Top of Excerpted records

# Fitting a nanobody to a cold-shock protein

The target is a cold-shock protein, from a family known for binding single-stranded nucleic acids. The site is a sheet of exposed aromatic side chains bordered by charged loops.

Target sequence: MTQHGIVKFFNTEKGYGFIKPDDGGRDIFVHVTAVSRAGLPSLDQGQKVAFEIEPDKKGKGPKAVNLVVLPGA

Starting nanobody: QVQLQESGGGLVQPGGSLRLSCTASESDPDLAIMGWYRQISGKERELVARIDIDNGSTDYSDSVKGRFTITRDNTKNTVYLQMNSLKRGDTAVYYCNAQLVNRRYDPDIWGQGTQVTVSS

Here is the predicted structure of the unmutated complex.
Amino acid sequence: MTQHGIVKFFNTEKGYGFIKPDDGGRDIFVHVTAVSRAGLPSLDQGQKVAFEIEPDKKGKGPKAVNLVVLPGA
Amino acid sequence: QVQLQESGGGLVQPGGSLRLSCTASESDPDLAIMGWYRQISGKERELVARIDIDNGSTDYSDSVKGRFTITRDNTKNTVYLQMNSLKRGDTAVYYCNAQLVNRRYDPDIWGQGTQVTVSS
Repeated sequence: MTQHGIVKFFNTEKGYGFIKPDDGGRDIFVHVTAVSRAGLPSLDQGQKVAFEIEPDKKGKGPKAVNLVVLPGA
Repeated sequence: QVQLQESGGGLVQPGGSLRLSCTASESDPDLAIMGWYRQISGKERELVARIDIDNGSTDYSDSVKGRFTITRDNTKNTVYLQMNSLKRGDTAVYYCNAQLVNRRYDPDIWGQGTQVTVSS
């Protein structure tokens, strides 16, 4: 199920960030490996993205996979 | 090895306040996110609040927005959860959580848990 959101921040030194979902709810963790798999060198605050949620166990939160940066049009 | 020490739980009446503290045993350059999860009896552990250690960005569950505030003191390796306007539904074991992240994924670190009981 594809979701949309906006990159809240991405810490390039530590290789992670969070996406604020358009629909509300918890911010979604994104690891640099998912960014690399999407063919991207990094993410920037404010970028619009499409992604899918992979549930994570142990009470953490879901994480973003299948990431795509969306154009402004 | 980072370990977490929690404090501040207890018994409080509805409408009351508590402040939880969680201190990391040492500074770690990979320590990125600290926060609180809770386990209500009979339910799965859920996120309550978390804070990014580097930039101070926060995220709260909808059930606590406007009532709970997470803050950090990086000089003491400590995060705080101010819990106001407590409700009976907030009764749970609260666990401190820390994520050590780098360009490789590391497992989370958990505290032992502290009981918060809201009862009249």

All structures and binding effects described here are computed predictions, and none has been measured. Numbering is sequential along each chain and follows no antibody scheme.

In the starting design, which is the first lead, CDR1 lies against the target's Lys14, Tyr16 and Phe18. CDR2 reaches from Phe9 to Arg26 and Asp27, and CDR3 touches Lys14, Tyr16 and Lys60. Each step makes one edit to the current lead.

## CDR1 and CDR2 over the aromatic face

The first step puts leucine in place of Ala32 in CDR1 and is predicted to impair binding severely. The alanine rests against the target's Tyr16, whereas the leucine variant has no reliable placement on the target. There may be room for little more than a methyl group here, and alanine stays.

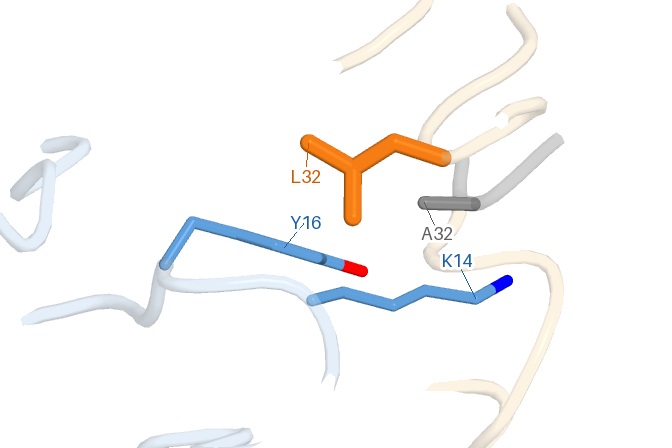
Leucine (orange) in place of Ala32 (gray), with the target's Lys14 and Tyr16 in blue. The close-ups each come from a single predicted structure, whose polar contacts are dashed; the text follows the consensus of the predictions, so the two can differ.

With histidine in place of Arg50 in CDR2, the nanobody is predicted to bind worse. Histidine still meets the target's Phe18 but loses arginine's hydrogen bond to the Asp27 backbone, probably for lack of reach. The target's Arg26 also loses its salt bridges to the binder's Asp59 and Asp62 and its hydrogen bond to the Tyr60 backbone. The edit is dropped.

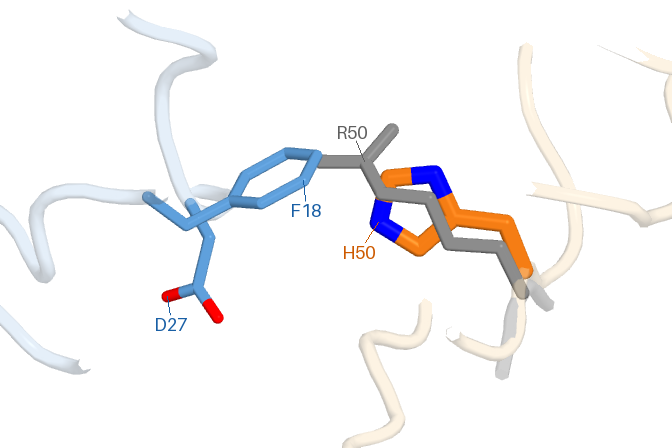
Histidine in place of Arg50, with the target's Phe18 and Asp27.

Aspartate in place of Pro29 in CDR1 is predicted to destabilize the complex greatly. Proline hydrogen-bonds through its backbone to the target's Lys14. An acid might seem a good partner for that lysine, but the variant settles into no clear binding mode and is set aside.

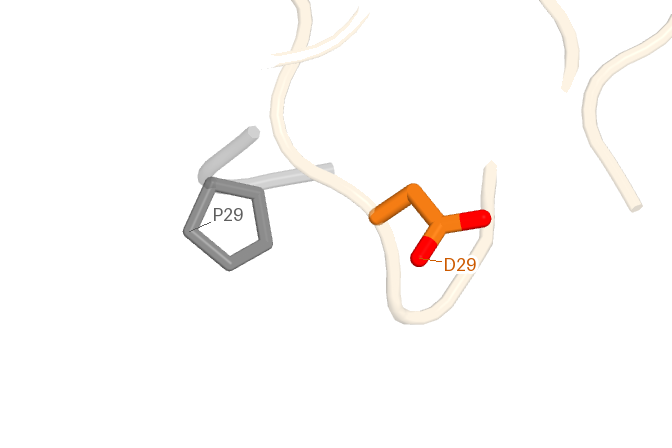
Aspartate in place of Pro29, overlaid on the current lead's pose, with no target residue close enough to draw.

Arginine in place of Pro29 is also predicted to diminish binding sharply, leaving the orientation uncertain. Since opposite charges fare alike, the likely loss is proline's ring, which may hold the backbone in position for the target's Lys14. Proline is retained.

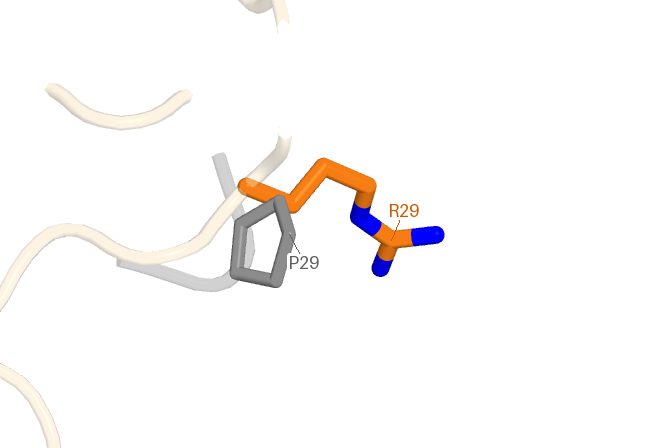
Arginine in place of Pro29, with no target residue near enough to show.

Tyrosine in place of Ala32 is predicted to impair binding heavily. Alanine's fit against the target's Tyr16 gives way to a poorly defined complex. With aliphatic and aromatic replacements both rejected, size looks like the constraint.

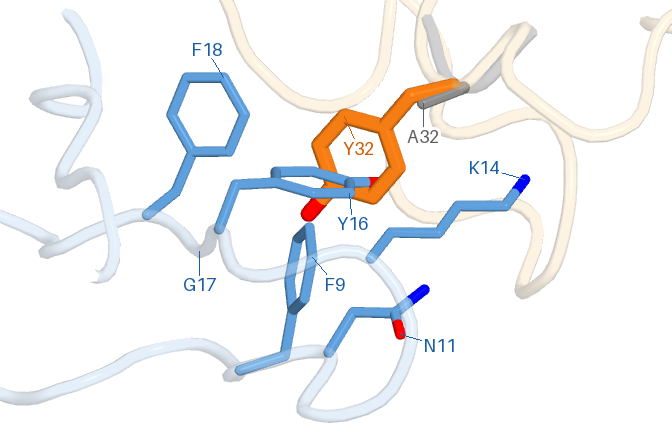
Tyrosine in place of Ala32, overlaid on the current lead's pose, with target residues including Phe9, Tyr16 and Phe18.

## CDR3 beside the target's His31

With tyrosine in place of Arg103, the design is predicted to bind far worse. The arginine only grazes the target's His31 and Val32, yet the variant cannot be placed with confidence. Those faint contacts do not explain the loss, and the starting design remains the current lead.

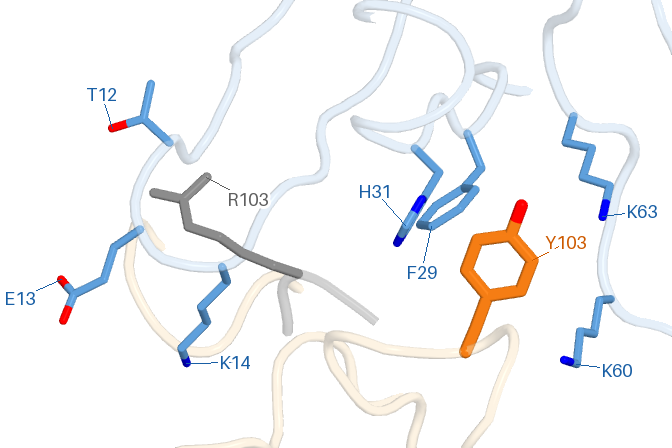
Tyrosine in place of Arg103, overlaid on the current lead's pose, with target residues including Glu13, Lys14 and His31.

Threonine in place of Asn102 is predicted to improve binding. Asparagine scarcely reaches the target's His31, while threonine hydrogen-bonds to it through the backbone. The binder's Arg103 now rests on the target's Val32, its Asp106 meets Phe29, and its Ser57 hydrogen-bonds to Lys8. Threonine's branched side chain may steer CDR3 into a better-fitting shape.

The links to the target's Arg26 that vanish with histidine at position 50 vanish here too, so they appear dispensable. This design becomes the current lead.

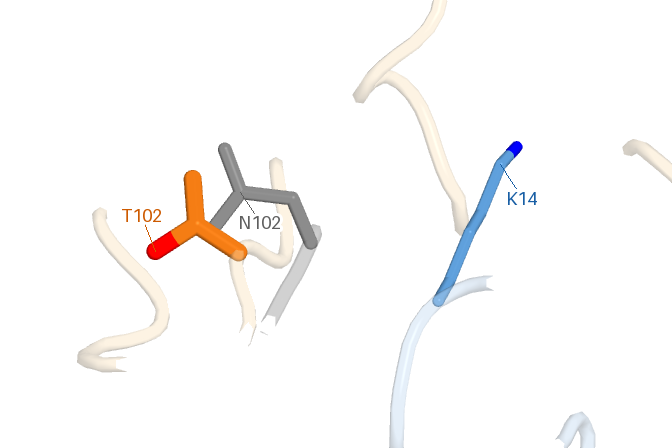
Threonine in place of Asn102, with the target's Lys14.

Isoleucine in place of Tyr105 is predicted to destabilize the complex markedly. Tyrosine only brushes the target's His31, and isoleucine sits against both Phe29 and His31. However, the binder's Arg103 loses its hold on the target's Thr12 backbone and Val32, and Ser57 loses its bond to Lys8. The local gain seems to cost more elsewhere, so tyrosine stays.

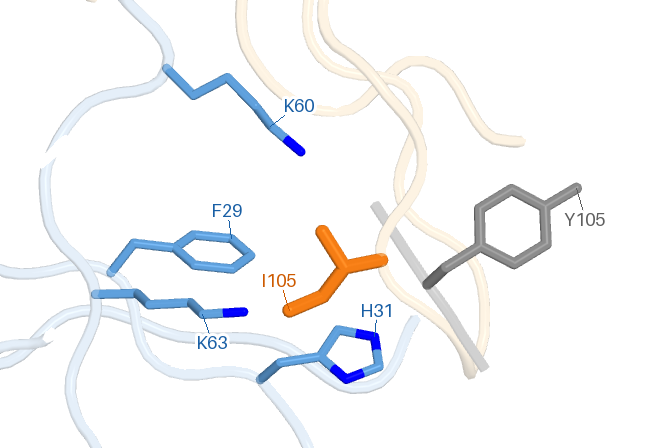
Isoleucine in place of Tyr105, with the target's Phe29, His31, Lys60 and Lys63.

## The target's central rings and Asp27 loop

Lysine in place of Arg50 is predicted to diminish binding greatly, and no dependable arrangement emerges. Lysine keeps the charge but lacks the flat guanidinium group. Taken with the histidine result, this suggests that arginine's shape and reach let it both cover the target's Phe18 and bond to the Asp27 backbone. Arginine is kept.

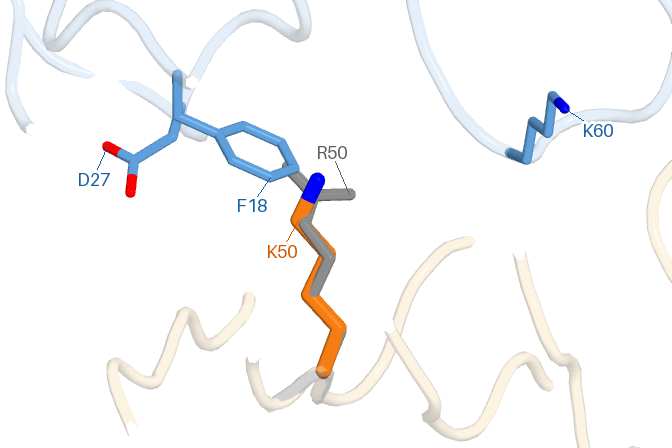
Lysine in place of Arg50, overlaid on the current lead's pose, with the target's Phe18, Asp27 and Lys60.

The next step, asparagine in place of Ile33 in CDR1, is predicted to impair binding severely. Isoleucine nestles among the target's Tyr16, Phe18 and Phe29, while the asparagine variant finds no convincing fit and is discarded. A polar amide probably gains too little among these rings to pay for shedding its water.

Bottom of Excerpted records

◆ Assignment
Reproduce the lines above beginning at the line that contains "## CDR3 beside the target's His31" and ending at the line that contains "Threonine in place of Asn102, with". No pictures.

◆ Written solution
## CDR3 beside the target's His31

With tyrosine in place of Arg103, the design is predicted to bind far worse. The arginine only grazes the target's His31 and Val32, yet the variant cannot be placed with confidence. Those faint contacts do not explain the loss, and the starting design remains the current lead.

Tyrosine in place of Arg103, overlaid on the current lead's pose, with target residues including Glu13, Lys14 and His31.

Threonine in place of Asn102 is predicted to improve binding. Asparagine scarcely reaches the target's His31, while threonine hydrogen-bonds to it through the backbone. The binder's Arg103 now rests on the target's Val32, its Asp106 meets Phe29, and its Ser57 hydrogen-bonds to Lys8. Threonine's branched side chain may steer CDR3 into a better-fitting shape.

The links to the target's Arg26 that vanish with histidine at position 50 vanish here too, so they appear dispensable. This design becomes the current lead.

Threonine in place of Asn102, with the target's Lys14.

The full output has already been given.